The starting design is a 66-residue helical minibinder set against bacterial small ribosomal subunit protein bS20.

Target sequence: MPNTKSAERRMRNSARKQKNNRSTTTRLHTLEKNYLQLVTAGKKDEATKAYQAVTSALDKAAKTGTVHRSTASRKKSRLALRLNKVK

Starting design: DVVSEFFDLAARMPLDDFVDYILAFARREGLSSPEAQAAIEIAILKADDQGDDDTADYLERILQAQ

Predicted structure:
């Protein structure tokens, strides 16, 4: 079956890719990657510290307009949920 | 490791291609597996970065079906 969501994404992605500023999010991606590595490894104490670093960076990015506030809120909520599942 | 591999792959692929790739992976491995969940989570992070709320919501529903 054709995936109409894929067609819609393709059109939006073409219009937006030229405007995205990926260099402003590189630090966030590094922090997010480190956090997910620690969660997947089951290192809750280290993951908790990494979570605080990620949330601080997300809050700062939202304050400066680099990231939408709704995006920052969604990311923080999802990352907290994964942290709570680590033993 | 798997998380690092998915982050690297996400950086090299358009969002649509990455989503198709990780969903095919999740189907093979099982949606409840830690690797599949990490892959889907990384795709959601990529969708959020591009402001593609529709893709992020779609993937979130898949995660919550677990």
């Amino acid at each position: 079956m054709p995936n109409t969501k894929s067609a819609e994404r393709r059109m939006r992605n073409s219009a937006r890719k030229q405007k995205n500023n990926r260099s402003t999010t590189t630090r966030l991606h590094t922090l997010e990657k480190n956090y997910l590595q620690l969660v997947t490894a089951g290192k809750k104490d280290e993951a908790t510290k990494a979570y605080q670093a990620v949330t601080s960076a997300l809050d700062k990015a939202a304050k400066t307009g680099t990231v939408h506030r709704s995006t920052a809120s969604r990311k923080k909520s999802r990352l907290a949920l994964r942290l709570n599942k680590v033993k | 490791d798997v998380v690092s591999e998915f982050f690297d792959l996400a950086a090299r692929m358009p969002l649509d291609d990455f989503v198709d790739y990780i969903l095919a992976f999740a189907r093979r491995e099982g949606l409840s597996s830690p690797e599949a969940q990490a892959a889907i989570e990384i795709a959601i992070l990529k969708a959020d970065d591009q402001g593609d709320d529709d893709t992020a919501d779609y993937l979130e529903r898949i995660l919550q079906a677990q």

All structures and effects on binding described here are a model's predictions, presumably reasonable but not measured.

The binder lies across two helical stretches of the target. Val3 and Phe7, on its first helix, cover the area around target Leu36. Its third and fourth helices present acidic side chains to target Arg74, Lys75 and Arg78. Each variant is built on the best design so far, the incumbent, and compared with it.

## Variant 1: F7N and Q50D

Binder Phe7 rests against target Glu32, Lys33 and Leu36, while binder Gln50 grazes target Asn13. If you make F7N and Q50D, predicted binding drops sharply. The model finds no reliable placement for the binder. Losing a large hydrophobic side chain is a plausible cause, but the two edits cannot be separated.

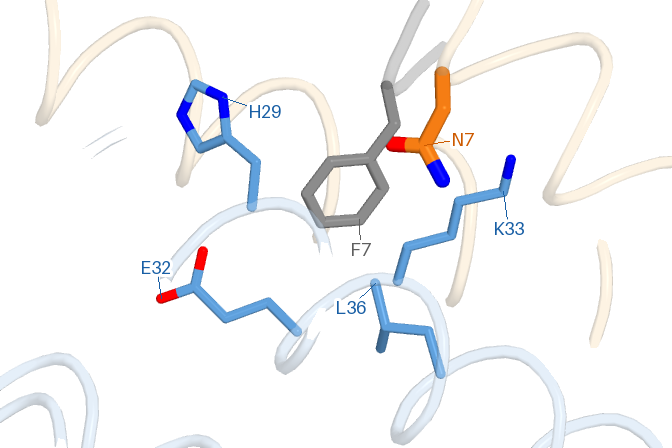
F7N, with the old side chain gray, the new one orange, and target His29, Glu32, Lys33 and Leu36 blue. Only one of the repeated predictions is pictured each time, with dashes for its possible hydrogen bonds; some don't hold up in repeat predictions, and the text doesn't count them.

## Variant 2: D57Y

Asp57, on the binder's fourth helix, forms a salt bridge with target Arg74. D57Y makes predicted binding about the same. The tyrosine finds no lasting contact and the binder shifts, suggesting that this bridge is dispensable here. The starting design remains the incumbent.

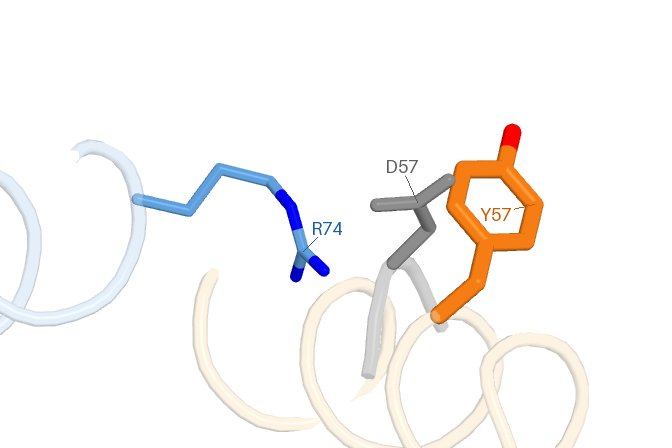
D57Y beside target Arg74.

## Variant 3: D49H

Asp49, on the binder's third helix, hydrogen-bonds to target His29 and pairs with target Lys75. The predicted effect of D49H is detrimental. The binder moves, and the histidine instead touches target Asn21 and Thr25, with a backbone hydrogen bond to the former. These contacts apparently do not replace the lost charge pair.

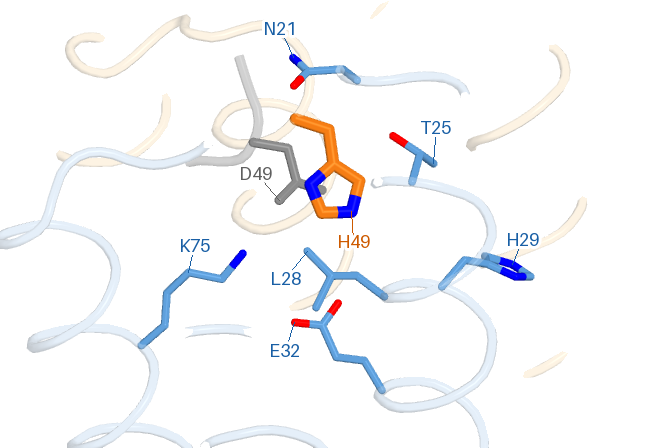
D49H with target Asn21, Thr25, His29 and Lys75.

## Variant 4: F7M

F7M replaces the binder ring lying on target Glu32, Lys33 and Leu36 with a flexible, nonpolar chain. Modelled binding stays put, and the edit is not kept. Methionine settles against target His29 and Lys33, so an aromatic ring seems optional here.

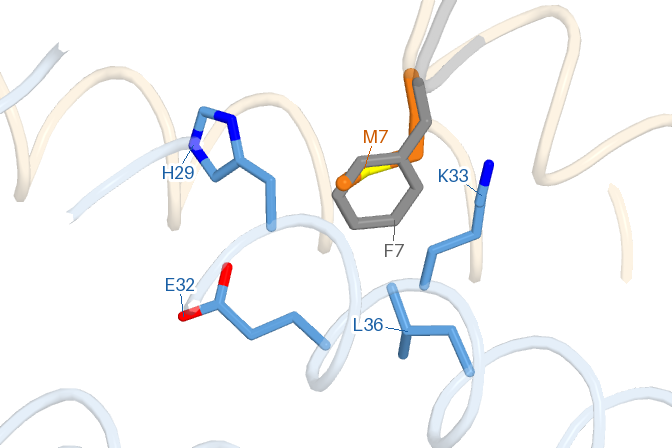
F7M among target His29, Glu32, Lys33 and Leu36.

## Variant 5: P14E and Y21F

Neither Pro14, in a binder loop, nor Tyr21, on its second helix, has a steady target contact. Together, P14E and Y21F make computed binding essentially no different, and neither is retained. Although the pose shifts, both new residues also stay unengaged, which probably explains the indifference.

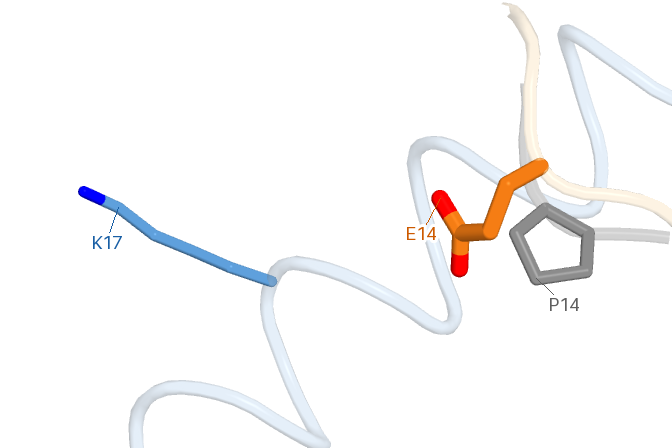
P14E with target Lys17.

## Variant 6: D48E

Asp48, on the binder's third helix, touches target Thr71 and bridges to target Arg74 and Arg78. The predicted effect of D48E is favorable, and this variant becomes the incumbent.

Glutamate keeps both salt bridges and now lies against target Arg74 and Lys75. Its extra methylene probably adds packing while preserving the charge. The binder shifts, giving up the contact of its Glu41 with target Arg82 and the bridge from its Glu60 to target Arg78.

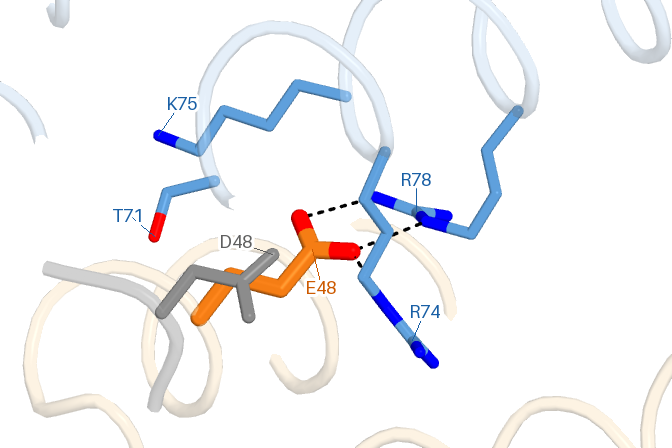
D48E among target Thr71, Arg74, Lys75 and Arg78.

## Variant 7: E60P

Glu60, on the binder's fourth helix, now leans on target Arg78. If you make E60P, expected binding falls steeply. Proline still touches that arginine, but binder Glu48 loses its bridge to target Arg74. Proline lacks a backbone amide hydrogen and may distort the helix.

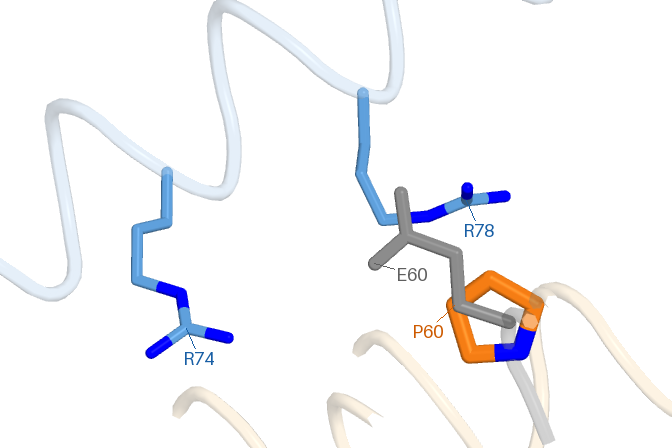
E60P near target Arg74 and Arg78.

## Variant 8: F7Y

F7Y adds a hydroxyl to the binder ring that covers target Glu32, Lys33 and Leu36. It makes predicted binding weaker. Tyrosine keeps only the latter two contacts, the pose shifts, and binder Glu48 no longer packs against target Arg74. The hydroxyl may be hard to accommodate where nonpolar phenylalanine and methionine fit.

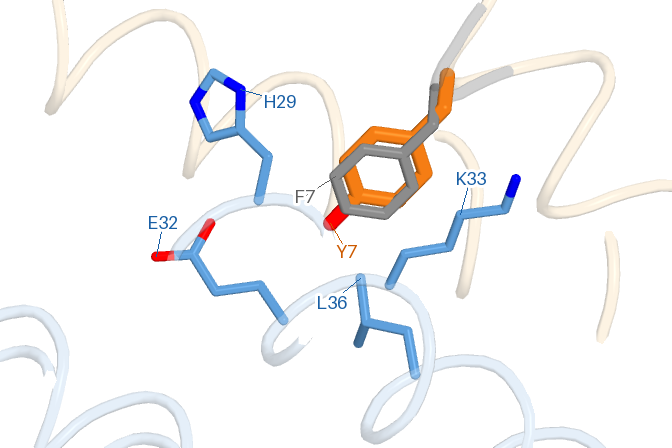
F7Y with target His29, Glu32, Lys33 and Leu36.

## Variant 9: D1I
###
= Aim of the task =
A single number is required: the count of lines in the data that include the string "among".

= Result for this exercise =
2